I believe that’s the case because they go by my room and see the huge stacks of books everywhere, many in foreign and weird languages to them and they can only assume I am enveloped in a cocoon state and whatever I am, judging by the doctoral appearance of my immediate surrounds, can only be positive, even amazing. For a good while I also believed that to be the case. When I was in fourth grade I won a school literary competition. That, added to my self-effacing and soft and polite demeanor was enough to have my parents and brothers to believe I was destined to be a man of importance.

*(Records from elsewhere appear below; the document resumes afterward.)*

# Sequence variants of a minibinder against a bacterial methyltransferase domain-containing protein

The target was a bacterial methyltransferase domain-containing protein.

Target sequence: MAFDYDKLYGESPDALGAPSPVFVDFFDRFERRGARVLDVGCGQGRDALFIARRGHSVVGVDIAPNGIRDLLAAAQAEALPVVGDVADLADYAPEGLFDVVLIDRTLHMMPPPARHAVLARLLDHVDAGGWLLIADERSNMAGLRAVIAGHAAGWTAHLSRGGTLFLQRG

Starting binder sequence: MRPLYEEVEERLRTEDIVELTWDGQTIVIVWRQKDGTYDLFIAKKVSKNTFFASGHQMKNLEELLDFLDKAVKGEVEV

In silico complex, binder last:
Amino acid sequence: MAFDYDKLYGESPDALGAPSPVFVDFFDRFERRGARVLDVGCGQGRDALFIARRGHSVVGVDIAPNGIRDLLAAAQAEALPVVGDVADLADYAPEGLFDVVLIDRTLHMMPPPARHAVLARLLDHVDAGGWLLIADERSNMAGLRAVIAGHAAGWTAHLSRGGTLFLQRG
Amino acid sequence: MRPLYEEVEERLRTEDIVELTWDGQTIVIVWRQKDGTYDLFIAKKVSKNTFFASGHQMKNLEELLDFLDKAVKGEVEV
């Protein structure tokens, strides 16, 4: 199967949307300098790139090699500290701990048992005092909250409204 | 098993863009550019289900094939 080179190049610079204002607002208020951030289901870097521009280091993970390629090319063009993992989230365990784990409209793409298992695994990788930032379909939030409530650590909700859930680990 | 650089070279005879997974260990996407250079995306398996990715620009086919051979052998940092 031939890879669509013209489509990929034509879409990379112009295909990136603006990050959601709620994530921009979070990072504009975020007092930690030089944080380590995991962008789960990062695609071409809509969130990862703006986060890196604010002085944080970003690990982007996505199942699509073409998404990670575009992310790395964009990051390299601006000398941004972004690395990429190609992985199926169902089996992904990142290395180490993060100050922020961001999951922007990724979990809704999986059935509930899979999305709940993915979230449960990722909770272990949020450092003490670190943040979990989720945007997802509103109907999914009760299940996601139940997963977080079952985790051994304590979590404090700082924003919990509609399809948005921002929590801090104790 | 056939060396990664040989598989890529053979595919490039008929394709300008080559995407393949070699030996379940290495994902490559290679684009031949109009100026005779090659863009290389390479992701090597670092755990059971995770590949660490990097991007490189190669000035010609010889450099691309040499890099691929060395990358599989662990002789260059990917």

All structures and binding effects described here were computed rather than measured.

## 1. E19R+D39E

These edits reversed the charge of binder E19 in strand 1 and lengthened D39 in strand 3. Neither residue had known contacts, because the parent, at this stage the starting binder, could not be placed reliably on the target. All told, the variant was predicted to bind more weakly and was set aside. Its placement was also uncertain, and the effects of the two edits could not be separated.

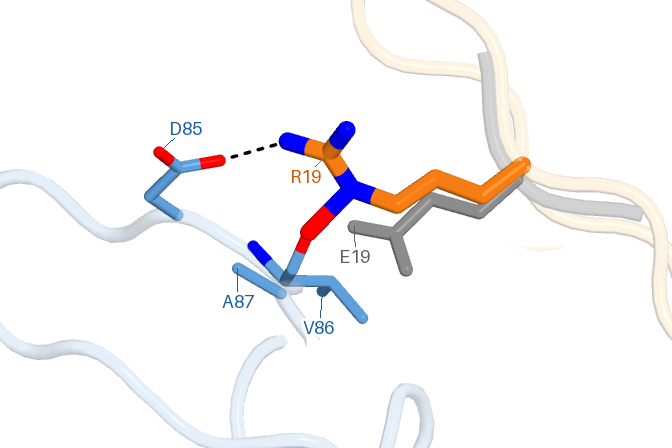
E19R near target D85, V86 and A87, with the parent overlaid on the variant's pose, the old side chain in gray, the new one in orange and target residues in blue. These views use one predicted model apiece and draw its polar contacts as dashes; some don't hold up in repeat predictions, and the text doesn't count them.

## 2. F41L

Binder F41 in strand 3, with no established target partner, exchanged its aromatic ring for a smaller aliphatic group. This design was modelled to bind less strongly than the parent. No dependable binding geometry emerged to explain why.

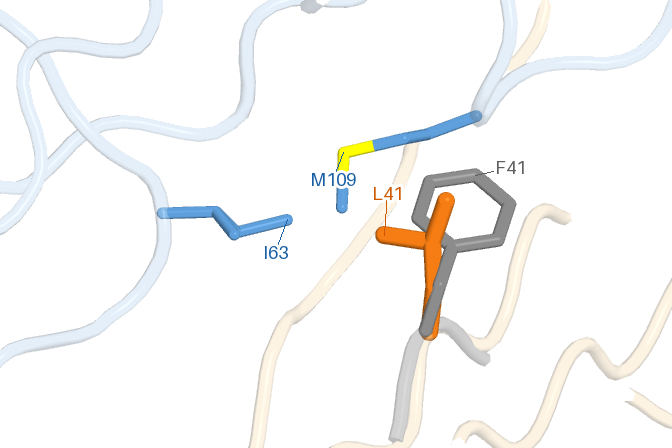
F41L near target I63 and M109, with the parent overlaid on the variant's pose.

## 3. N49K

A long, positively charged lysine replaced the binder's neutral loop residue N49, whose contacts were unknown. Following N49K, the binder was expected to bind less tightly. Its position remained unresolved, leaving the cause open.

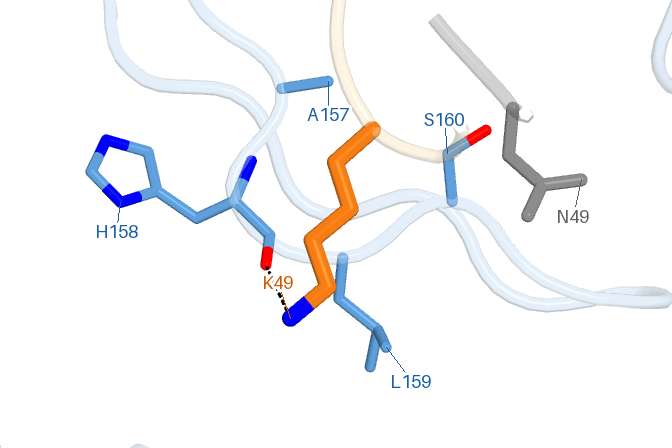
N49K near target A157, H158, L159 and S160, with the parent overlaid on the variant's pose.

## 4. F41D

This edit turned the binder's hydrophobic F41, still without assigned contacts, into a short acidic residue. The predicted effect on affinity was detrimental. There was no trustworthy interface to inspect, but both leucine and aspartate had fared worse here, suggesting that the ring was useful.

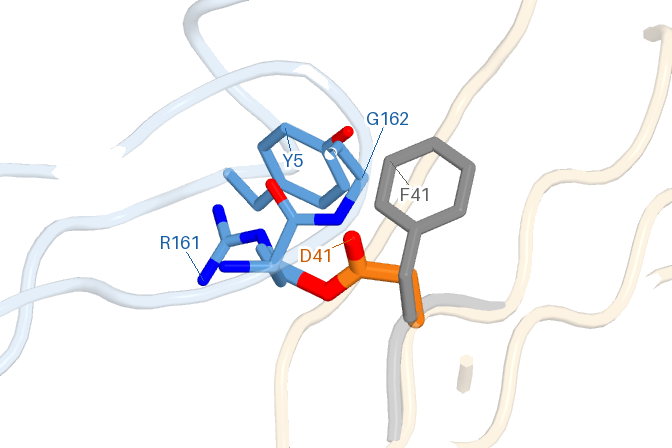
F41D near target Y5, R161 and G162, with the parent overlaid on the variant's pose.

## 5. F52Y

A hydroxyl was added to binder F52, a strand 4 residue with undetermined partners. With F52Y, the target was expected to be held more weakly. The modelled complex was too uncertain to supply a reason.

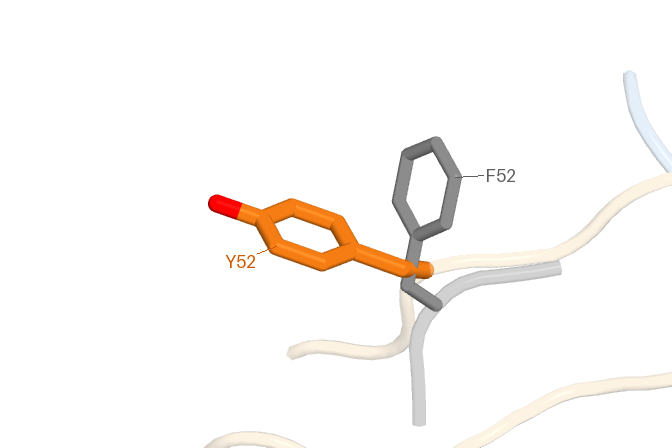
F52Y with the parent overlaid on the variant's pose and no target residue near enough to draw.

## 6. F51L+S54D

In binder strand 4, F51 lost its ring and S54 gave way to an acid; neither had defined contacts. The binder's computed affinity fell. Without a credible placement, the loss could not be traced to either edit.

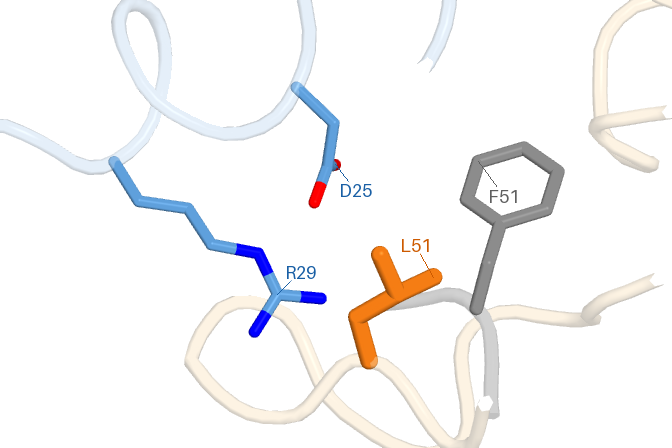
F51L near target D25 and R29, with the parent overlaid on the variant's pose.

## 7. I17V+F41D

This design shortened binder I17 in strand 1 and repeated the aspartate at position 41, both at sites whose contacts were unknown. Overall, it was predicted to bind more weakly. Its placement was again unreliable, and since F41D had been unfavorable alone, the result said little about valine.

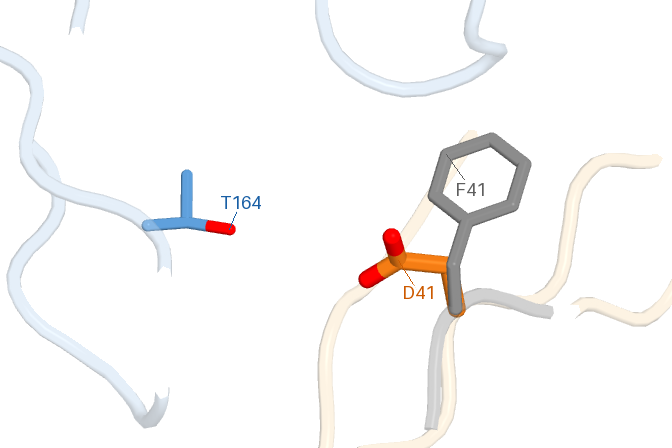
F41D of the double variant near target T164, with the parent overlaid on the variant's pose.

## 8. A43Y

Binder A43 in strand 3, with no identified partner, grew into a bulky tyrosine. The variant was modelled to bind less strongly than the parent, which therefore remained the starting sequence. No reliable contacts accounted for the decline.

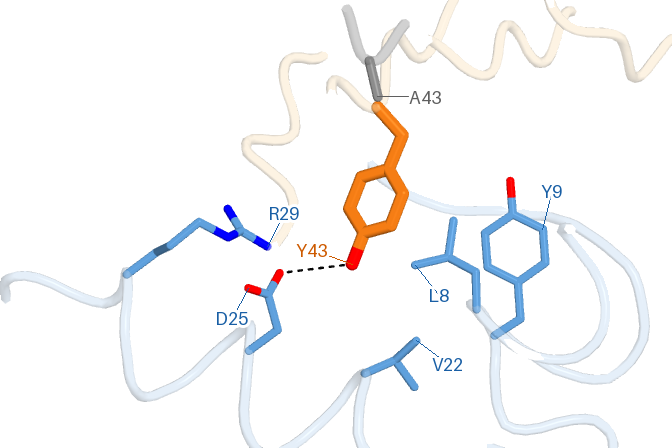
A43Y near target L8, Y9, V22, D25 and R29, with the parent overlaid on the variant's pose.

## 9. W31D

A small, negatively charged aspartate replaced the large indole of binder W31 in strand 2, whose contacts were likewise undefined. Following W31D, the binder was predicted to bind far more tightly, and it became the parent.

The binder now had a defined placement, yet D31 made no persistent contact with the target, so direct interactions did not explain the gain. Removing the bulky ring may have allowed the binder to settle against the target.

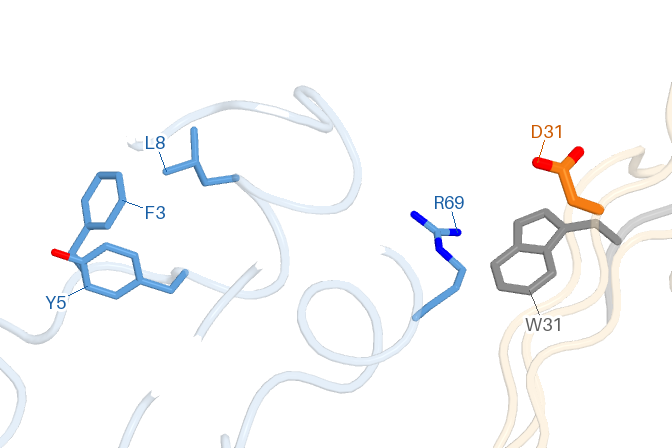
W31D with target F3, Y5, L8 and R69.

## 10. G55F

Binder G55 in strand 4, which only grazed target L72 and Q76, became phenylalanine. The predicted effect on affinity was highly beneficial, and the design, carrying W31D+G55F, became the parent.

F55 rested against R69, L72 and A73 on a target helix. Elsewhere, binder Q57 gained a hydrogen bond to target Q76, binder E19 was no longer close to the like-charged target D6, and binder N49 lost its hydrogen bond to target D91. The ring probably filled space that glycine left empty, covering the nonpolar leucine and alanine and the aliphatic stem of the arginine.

Even now, at the age of 31, this person they imagine to be me, lingers thick over the reality of what I really am. I tell you what I am because it's simple enough. A man with no courage, hidden behind walls of paper and a dilettantish knowledge about many things and most of those many are of no concern to anyone. I’m not a genius or a saint. I’m less than regular and not the brilliant type of Dazai’s underman either. I’m less on both sides. I never said it out loud, not even to myself, but I’ve written plenty before; I’m a useless creature and a weight to those around me. Of no fault of anyone involved, they believe in a lie. We built together this person who doesn’t exist over their real son and brother. Covering the gaps left by my silence, they had to assume a lot about me. I’m terribly sorry this is the situation we stand right now.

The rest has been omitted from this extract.